Records from a dataset:
+ + + + + + +

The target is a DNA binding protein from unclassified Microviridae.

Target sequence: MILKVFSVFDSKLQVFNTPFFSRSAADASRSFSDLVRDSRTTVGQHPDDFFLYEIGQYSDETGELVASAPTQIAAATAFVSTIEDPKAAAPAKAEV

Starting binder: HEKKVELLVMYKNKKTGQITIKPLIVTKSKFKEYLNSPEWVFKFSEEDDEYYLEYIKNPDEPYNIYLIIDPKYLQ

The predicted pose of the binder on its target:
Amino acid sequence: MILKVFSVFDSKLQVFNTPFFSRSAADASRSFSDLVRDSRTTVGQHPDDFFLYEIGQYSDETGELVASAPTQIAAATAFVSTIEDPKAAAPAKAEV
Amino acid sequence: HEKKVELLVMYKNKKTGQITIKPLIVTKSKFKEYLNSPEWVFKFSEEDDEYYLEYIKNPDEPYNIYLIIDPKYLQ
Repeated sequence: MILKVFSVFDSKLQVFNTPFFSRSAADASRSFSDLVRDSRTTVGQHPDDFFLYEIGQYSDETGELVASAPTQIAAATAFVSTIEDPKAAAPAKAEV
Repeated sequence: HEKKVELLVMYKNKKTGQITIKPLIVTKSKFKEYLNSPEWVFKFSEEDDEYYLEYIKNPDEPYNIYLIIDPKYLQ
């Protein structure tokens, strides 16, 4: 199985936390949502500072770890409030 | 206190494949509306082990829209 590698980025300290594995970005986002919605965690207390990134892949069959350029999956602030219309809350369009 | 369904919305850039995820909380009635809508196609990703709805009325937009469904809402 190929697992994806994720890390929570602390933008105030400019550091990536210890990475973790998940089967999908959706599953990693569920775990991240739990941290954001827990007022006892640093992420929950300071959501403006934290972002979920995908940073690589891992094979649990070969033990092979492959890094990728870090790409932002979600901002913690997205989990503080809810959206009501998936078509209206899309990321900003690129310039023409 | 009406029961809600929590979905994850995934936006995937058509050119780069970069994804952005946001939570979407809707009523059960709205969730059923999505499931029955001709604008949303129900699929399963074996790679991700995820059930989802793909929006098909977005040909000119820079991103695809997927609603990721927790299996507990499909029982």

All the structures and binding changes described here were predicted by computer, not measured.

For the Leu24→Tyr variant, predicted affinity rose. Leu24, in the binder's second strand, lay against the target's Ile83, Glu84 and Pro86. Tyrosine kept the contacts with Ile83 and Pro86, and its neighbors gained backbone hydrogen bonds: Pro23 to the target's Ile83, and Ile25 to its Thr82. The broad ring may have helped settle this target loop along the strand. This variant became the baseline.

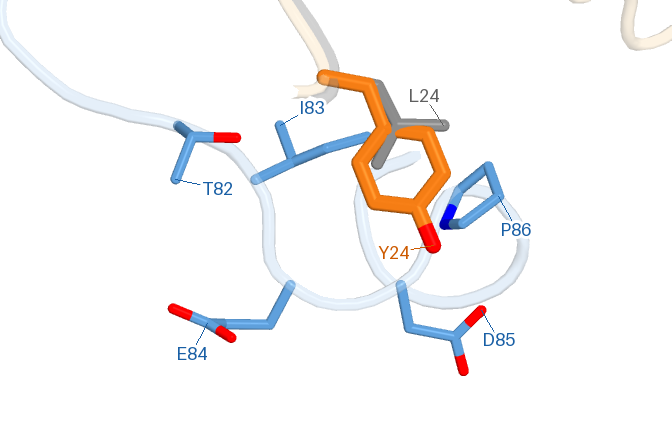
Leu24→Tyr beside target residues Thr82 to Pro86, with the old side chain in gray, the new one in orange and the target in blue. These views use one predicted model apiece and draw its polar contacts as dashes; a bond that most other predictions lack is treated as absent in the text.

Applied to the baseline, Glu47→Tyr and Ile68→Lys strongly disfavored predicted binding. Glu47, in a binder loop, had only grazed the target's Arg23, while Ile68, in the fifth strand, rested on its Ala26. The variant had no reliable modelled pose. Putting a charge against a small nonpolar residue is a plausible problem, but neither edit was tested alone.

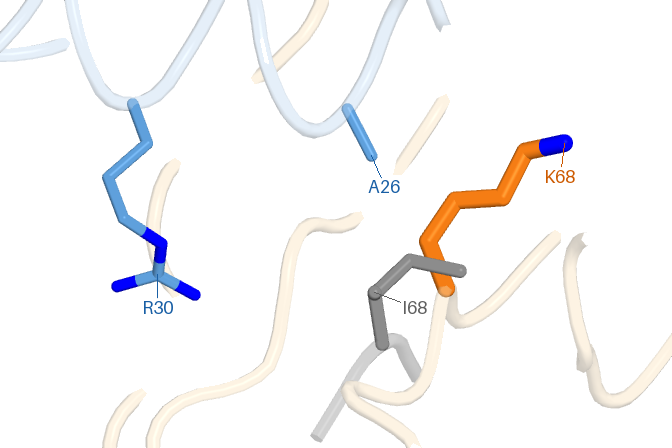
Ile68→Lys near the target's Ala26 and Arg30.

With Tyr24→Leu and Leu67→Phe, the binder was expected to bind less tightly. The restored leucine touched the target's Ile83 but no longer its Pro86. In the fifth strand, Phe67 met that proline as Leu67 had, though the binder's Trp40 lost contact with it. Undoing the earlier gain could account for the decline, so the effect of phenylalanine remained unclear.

+ + + + + + +

- _WORK TO BE COMPLETED_
State only how many lines above contain "acid".

- _RESPONSE TO THE EXERCISE_
2